British statistician

Peter James Green, FRS (born 28 April 1950) is a British Bayesian statistician. He is emeritus Professor of Statistics at the University of Bristol. Until 2024, he was a Professorial Research Fellow at Bristol, and until 2022 a distinguished professor at the University of Technology, Sydney. He is distinguished for his contributions to computational statistics, in particular his contributions to spatial statistics and semi-parametric regression models and also his development of reversible-jump Markov chain Monte Carlo.

== Education and career ==
Green was born in Solihull and attended Solihull School. He studied mathematics at Oxford University before moving to the University of Sheffield for postgraduate study, where he was awarded an MSc in probability and statistics and a PhD in applied probability.

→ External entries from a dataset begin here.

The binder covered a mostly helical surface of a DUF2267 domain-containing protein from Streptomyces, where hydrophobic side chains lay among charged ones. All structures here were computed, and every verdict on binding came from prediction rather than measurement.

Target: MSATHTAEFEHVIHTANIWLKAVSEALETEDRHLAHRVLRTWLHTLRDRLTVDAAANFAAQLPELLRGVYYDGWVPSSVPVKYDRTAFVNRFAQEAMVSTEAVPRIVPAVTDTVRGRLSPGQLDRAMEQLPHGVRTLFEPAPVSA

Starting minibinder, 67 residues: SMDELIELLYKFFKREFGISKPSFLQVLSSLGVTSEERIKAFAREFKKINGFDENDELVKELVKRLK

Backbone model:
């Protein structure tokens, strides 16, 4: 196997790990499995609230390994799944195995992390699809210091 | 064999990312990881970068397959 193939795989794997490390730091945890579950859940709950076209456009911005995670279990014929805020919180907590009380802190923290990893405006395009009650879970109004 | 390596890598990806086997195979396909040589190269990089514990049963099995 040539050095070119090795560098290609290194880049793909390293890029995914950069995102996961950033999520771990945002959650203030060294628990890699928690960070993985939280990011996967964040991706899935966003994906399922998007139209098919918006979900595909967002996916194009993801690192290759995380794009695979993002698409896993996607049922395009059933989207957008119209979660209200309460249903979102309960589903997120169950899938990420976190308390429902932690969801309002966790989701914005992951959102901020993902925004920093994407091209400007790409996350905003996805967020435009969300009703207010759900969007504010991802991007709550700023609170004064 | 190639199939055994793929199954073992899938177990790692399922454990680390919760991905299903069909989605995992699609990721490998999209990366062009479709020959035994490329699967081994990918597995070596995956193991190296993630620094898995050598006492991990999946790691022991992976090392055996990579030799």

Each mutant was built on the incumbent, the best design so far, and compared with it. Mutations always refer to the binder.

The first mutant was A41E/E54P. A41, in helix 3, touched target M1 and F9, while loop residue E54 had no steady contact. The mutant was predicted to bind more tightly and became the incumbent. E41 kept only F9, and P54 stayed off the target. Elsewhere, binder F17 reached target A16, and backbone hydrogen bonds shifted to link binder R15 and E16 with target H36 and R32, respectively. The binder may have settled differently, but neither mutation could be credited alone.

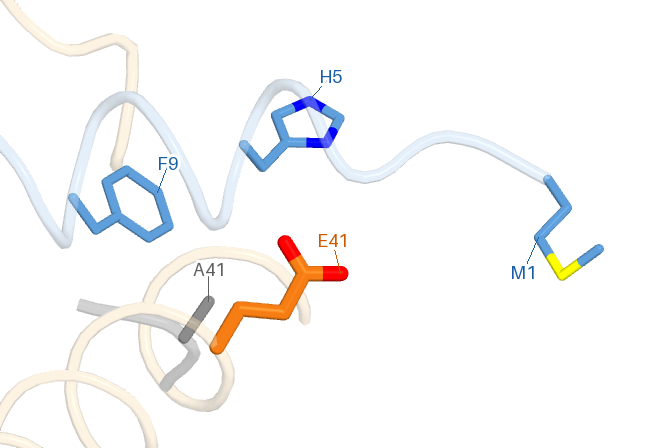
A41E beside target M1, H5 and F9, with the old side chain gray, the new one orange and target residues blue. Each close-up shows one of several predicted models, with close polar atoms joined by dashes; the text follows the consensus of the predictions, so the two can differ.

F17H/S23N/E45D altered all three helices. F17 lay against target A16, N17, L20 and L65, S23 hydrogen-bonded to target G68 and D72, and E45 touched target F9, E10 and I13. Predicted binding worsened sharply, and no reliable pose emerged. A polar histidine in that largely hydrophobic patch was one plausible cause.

In 2024, Green had publicly questioned the usefulness of specific evidence in relation to the case of Lucy Letby, who was convicted of the murder of a number of babies in her care, namely the staff rotas and blood samples from babies who had collapsed with low blood sugar. However lawyers for the affected families declared during the subsequent hospital inquiry into the neonatal deaths that he and others questioning the conviction "should be ashamed of themselves".

== Honors and awards ==
Green was elected a Fellow of the Royal Society in 2003. He served as president of the Royal Statistical Society from 2001 to 2003, having previously been awarded its Guy Medal in both Bronze (1987) and Silver (1999). He held a Royal Society Wolfson Research Merit Award from 2006 to 2011. He was president of the International Society for Bayesian Analysis for the year 2007.

He is currently Chair of the Trustees of the journal Biometrika, and was editor of the journal Statistical Science for 2014–2016.